(Items from a data source)
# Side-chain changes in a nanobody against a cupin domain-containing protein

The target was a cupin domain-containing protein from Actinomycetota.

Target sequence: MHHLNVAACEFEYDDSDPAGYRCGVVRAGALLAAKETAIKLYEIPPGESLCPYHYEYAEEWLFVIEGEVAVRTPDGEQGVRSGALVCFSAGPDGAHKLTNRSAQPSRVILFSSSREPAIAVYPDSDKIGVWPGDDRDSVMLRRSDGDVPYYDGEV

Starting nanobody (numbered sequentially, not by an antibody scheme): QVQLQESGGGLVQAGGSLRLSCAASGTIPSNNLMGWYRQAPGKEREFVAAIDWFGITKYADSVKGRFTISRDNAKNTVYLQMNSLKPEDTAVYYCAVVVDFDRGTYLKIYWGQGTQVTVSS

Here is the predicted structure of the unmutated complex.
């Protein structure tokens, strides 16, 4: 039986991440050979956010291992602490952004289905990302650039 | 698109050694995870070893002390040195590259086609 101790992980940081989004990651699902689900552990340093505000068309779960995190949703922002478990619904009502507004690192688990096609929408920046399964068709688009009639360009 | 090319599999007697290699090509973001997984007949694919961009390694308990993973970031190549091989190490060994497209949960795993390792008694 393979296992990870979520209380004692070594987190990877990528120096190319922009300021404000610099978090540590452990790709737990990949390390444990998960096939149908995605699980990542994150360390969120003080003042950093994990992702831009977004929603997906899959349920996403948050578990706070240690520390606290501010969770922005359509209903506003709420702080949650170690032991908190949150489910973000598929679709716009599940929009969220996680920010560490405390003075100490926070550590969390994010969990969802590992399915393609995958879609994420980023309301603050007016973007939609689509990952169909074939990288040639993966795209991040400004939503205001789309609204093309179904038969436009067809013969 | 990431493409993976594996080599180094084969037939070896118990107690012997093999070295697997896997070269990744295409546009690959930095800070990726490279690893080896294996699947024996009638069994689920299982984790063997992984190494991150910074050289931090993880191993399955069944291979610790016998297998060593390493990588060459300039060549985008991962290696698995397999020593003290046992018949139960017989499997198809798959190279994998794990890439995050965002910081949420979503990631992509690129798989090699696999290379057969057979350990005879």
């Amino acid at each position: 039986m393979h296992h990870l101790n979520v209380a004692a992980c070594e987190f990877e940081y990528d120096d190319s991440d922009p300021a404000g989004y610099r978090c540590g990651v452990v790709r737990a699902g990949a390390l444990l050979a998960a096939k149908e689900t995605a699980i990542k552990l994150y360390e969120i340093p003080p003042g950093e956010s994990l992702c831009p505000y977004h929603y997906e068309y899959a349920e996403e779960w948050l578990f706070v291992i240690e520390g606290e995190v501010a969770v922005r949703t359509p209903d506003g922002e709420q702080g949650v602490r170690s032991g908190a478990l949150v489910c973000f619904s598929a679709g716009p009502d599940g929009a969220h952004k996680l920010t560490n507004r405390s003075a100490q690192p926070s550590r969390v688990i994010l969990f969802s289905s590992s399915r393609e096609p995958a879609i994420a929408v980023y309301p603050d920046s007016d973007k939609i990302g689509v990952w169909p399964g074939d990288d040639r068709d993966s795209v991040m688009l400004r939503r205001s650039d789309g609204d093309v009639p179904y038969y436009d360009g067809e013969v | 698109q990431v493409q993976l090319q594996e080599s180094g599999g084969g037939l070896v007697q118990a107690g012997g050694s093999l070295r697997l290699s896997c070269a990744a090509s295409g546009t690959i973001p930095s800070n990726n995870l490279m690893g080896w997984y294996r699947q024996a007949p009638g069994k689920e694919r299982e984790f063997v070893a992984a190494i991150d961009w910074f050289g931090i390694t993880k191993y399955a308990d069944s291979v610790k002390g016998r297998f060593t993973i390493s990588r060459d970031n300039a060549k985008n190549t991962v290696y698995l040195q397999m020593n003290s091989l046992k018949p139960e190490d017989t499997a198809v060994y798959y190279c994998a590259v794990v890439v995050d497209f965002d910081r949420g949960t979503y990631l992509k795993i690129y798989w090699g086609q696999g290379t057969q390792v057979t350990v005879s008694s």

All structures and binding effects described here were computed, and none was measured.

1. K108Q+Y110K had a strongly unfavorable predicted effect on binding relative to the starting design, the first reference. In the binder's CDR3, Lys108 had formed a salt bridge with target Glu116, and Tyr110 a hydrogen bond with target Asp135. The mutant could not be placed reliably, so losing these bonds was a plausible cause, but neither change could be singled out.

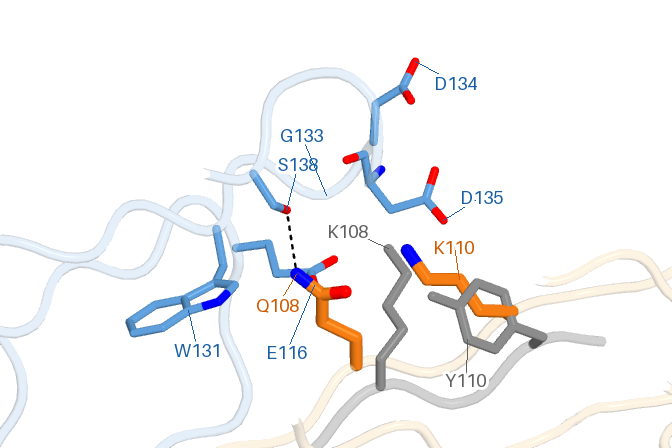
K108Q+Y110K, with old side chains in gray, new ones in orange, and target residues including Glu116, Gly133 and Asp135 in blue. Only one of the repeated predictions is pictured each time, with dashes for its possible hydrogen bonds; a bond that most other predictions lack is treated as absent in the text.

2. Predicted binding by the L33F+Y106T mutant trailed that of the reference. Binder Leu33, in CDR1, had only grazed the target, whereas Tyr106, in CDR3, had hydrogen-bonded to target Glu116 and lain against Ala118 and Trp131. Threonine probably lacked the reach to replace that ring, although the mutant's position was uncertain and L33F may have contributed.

**Exercise requirements**. Quote the records in their entirety, keeping the wording exact and excluding pictures.

**Output of the task**.
# Side-chain changes in a nanobody against a cupin domain-containing protein

The target was a cupin domain-containing protein from Actinomycetota.

Target sequence: MHHLNVAACEFEYDDSDPAGYRCGVVRAGALLAAKETAIKLYEIPPGESLCPYHYEYAEEWLFVIEGEVAVRTPDGEQGVRSGALVCFSAGPDGAHKLTNRSAQPSRVILFSSSREPAIAVYPDSDKIGVWPGDDRDSVMLRRSDGDVPYYDGEV

Starting nanobody (numbered sequentially, not by an antibody scheme): QVQLQESGGGLVQAGGSLRLSCAASGTIPSNNLMGWYRQAPGKEREFVAAIDWFGITKYADSVKGRFTISRDNAKNTVYLQMNSLKPEDTAVYYCAVVVDFDRGTYLKIYWGQGTQVTVSS

Here is the predicted structure of the unmutated complex.
């Protein structure tokens, strides 16, 4: 039986991440050979956010291992602490952004289905990302650039 | 698109050694995870070893002390040195590259086609 101790992980940081989004990651699902689900552990340093505000068309779960995190949703922002478990619904009502507004690192688990096609929408920046399964068709688009009639360009 | 090319599999007697290699090509973001997984007949694919961009390694308990993973970031190549091989190490060994497209949960795993390792008694 393979296992990870979520209380004692070594987190990877990528120096190319922009300021404000610099978090540590452990790709737990990949390390444990998960096939149908995605699980990542994150360390969120003080003042950093994990992702831009977004929603997906899959349920996403948050578990706070240690520390606290501010969770922005359509209903506003709420702080949650170690032991908190949150489910973000598929679709716009599940929009969220996680920010560490405390003075100490926070550590969390994010969990969802590992399915393609995958879609994420980023309301603050007016973007939609689509990952169909074939990288040639993966795209991040400004939503205001789309609204093309179904038969436009067809013969 | 990431493409993976594996080599180094084969037939070896118990107690012997093999070295697997896997070269990744295409546009690959930095800070990726490279690893080896294996699947024996009638069994689920299982984790063997992984190494991150910074050289931090993880191993399955069944291979610790016998297998060593390493990588060459300039060549985008991962290696698995397999020593003290046992018949139960017989499997198809798959190279994998794990890439995050965002910081949420979503990631992509690129798989090699696999290379057969057979350990005879």
């Amino acid at each position: 039986m393979h296992h990870l101790n979520v209380a004692a992980c070594e987190f990877e940081y990528d120096d190319s991440d922009p300021a404000g989004y610099r978090c540590g990651v452990v790709r737990a699902g990949a390390l444990l050979a998960a096939k149908e689900t995605a699980i990542k552990l994150y360390e969120i340093p003080p003042g950093e956010s994990l992702c831009p505000y977004h929603y997906e068309y899959a349920e996403e779960w948050l578990f706070v291992i240690e520390g606290e995190v501010a969770v922005r949703t359509p209903d506003g922002e709420q702080g949650v602490r170690s032991g908190a478990l949150v489910c973000f619904s598929a679709g716009p009502d599940g929009a969220h952004k996680l920010t560490n507004r405390s003075a100490q690192p926070s550590r969390v688990i994010l969990f969802s289905s590992s399915r393609e096609p995958a879609i994420a929408v980023y309301p603050d920046s007016d973007k939609i990302g689509v990952w169909p399964g074939d990288d040639r068709d993966s795209v991040m688009l400004r939503r205001s650039d789309g609204d093309v009639p179904y038969y436009d360009g067809e013969v | 698109q990431v493409q993976l090319q594996e080599s180094g599999g084969g037939l070896v007697q118990a107690g012997g050694s093999l070295r697997l290699s896997c070269a990744a090509s295409g546009t690959i973001p930095s800070n990726n995870l490279m690893g080896w997984y294996r699947q024996a007949p009638g069994k689920e694919r299982e984790f063997v070893a992984a190494i991150d961009w910074f050289g931090i390694t993880k191993y399955a308990d069944s291979v610790k002390g016998r297998f060593t993973i390493s990588r060459d970031n300039a060549k985008n190549t991962v290696y698995l040195q397999m020593n003290s091989l046992k018949p139960e190490d017989t499997a198809v060994y798959y190279c994998a590259v794990v890439v995050d497209f965002d910081r949420g949960t979503y990631l992509k795993i690129y798989w090699g086609q696999g290379t057969q390792v057979t350990v005879s008694s």

All structures and binding effects described here were computed, and none was measured.

1. K108Q+Y110K had a strongly unfavorable predicted effect on binding relative to the starting design, the first reference. In the binder's CDR3, Lys108 had formed a salt bridge with target Glu116, and Tyr110 a hydrogen bond with target Asp135. The mutant could not be placed reliably, so losing these bonds was a plausible cause, but neither change could be singled out.

K108Q+Y110K, with old side chains in gray, new ones in orange, and target residues including Glu116, Gly133 and Asp135 in blue. Only one of the repeated predictions is pictured each time, with dashes for its possible hydrogen bonds; a bond that most other predictions lack is treated as absent in the text.

2. Predicted binding by the L33F+Y106T mutant trailed that of the reference. Binder Leu33, in CDR1, had only grazed the target, whereas Tyr106, in CDR3, had hydrogen-bonded to target Glu116 and lain against Ala118 and Trp131. Threonine probably lacked the reach to replace that ring, although the mutant's position was uncertain and L33F may have contributed.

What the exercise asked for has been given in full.